Find the line below with "The CDR3 variant" and the line with "## Step 5: Gly35Tyr and Gly102Tyr". Output exactly those lines and everything between them, leaving out the pictures.
================================
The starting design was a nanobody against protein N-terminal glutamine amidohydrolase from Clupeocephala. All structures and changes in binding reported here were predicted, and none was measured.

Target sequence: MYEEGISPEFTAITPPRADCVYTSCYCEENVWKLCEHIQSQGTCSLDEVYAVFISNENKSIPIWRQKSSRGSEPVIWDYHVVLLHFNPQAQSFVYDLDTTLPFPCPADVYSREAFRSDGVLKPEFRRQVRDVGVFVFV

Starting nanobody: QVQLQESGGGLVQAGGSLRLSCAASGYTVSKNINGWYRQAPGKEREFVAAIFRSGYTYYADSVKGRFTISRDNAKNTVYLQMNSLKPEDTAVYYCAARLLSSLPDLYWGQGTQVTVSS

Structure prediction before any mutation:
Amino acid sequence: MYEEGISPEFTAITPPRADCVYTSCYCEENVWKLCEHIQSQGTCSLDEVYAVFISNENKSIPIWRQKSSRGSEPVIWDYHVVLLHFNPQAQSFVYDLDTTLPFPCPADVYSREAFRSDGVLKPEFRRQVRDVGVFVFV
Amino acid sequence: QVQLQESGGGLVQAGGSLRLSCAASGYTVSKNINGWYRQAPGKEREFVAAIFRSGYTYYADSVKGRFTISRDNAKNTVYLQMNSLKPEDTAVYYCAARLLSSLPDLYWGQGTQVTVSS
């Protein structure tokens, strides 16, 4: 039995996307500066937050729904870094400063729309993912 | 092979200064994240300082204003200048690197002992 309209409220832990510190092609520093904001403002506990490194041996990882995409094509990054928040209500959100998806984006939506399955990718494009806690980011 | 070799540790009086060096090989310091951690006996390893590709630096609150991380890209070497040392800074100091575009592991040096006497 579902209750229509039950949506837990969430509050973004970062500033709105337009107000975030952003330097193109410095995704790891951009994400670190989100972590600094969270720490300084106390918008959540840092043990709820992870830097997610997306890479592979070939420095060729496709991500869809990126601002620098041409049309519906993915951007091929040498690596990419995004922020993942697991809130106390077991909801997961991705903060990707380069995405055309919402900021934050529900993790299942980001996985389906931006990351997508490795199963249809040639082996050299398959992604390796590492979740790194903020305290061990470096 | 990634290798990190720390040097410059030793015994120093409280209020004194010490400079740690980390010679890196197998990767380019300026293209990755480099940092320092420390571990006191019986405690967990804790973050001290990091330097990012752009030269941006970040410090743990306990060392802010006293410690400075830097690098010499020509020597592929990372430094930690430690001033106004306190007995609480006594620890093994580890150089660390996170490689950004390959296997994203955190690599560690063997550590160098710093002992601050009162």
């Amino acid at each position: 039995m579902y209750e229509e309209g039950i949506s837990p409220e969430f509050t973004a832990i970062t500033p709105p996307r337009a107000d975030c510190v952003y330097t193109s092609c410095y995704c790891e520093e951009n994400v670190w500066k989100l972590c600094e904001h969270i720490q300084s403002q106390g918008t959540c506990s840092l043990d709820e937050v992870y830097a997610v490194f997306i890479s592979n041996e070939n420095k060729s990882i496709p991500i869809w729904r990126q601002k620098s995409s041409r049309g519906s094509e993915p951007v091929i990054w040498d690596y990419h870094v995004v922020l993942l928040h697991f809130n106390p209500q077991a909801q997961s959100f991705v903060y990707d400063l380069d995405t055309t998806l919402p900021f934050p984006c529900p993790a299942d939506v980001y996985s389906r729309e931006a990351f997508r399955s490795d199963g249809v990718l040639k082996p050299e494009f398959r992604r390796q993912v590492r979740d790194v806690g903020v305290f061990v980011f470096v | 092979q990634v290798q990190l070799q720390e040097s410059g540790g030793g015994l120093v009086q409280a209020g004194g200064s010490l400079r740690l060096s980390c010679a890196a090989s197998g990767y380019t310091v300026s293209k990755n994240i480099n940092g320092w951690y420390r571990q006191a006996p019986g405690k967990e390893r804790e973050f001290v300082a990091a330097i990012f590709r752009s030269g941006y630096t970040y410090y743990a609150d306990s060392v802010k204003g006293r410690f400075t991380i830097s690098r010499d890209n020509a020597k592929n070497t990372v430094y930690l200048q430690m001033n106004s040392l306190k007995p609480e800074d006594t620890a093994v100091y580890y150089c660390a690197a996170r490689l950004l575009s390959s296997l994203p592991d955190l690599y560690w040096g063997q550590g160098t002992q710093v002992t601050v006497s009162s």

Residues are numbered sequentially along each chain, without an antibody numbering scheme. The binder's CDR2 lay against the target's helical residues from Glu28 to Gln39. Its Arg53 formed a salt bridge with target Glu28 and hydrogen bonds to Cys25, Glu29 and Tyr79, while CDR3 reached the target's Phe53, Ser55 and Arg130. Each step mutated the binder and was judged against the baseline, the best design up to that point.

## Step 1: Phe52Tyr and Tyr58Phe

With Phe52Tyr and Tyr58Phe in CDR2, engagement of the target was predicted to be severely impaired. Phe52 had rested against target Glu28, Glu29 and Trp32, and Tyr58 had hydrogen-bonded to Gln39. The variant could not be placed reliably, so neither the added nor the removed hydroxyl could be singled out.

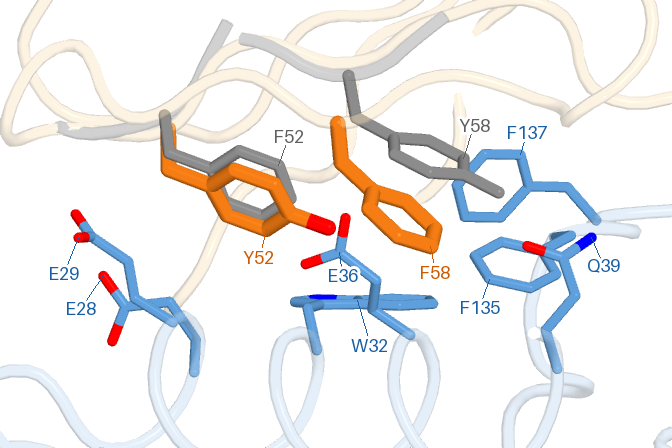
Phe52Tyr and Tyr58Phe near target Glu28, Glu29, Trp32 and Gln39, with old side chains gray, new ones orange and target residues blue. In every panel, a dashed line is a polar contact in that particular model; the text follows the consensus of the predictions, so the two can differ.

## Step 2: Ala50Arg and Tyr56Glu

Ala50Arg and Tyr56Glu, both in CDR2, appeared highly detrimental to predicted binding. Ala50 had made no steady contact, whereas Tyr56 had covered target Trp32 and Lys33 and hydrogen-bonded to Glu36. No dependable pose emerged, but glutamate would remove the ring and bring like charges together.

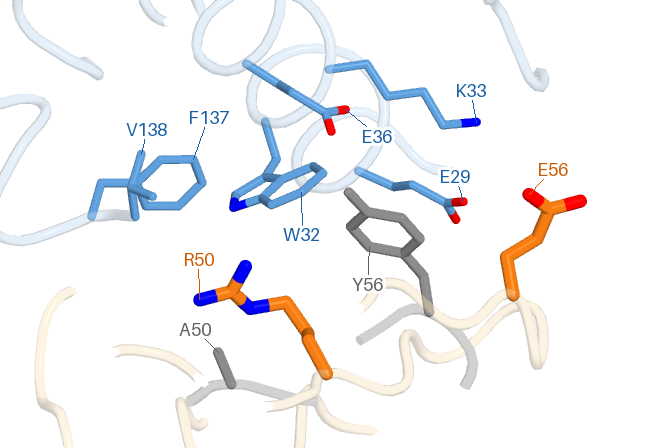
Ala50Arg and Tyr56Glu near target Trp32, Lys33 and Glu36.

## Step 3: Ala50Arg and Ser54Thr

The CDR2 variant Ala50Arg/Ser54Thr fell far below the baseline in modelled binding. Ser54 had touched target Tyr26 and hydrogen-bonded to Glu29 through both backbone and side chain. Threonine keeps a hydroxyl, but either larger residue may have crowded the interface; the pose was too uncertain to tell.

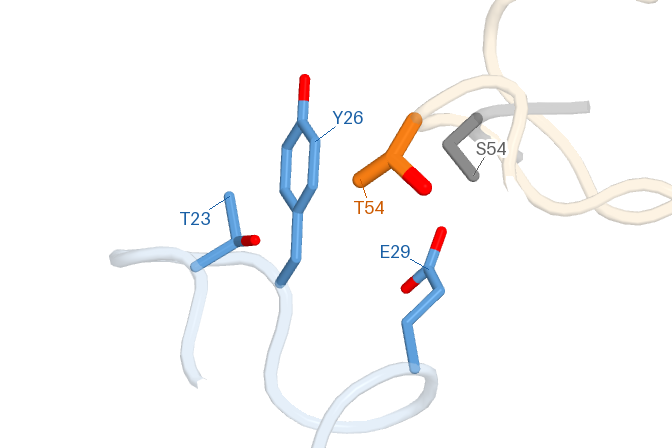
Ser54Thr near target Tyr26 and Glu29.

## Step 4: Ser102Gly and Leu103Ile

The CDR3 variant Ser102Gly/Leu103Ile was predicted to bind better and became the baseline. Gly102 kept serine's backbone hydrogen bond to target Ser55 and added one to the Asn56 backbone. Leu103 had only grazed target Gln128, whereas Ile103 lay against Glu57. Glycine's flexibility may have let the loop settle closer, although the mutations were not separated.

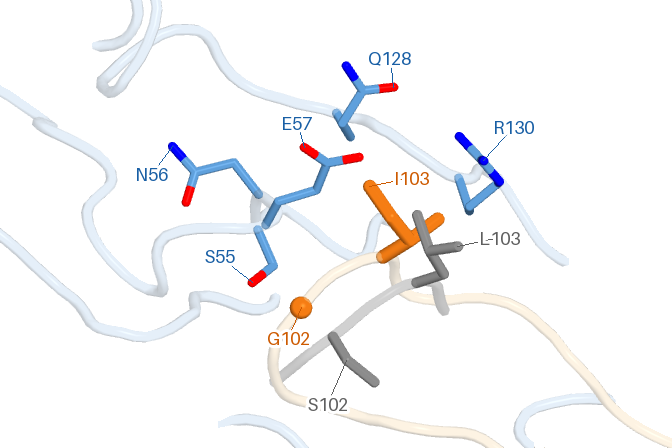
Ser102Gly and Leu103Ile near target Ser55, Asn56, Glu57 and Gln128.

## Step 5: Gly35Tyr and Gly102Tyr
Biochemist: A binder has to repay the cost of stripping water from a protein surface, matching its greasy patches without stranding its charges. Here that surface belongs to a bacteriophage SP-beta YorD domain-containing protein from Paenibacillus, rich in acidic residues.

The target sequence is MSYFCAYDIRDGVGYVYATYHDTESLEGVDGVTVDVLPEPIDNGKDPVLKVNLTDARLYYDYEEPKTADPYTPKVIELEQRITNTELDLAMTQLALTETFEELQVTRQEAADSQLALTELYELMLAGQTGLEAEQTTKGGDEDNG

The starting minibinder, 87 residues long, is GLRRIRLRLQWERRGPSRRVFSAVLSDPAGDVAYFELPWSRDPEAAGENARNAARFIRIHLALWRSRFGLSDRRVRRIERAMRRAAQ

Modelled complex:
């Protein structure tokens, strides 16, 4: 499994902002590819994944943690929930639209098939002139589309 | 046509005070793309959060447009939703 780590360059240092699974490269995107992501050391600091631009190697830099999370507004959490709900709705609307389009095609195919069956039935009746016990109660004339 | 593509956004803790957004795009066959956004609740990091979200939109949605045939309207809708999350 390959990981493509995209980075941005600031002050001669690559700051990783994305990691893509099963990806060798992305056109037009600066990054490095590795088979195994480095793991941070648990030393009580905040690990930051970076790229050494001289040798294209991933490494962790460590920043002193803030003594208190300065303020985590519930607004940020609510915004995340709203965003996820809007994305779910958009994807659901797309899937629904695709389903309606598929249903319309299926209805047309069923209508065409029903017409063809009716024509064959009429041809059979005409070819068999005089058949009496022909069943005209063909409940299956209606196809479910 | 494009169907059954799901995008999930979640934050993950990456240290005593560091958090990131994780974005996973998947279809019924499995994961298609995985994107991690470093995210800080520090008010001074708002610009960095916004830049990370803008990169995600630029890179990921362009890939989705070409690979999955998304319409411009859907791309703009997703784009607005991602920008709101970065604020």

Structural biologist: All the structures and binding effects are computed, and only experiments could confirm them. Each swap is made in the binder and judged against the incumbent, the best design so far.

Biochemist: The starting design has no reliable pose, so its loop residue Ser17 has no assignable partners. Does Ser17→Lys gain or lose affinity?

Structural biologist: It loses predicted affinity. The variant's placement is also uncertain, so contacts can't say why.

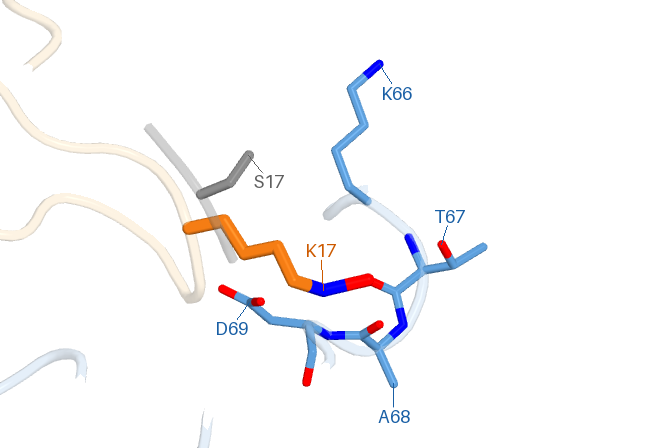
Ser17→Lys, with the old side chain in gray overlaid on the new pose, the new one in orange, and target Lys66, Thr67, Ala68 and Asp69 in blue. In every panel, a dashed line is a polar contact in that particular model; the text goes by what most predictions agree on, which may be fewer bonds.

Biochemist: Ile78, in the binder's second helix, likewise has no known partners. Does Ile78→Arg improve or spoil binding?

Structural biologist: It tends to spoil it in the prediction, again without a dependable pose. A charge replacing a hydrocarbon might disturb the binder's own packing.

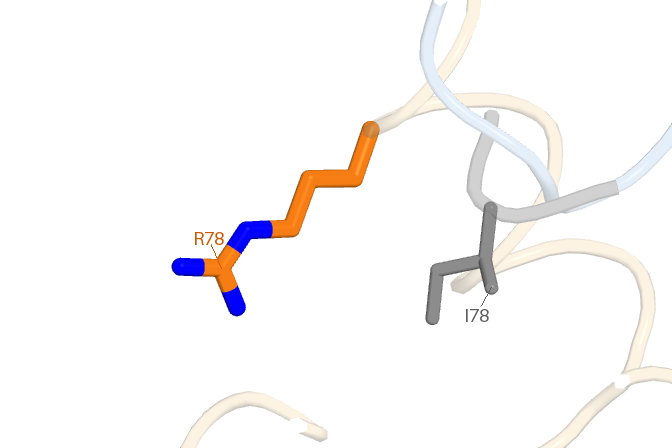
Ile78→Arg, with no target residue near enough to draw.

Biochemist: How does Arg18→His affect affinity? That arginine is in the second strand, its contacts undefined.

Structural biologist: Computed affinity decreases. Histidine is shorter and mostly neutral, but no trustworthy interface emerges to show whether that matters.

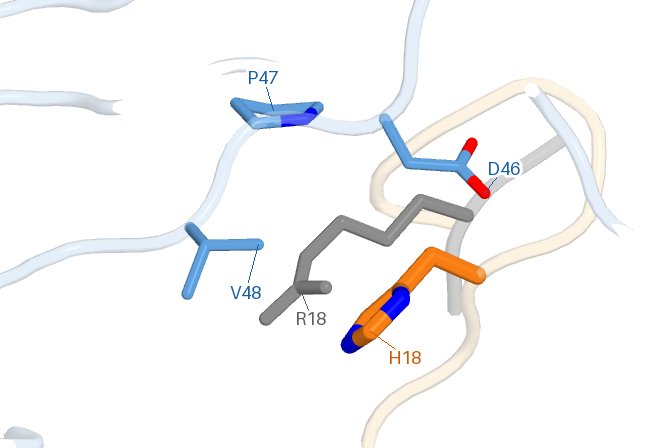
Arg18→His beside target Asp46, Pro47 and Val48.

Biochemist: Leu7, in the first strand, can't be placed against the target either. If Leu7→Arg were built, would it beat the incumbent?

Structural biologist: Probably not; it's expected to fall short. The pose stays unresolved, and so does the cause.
================================
- **RESULT**:
The CDR3 variant Ser102Gly/Leu103Ile was predicted to bind better and became the baseline. Gly102 kept serine's backbone hydrogen bond to target Ser55 and added one to the Asn56 backbone. Leu103 had only grazed target Gln128, whereas Ile103 lay against Glu57. Glycine's flexibility may have let the loop settle closer, although the mutations were not separated.

Ser102Gly and Leu103Ile near target Ser55, Asn56, Glu57 and Gln128.

## Step 5: Gly35Tyr and Gly102Tyr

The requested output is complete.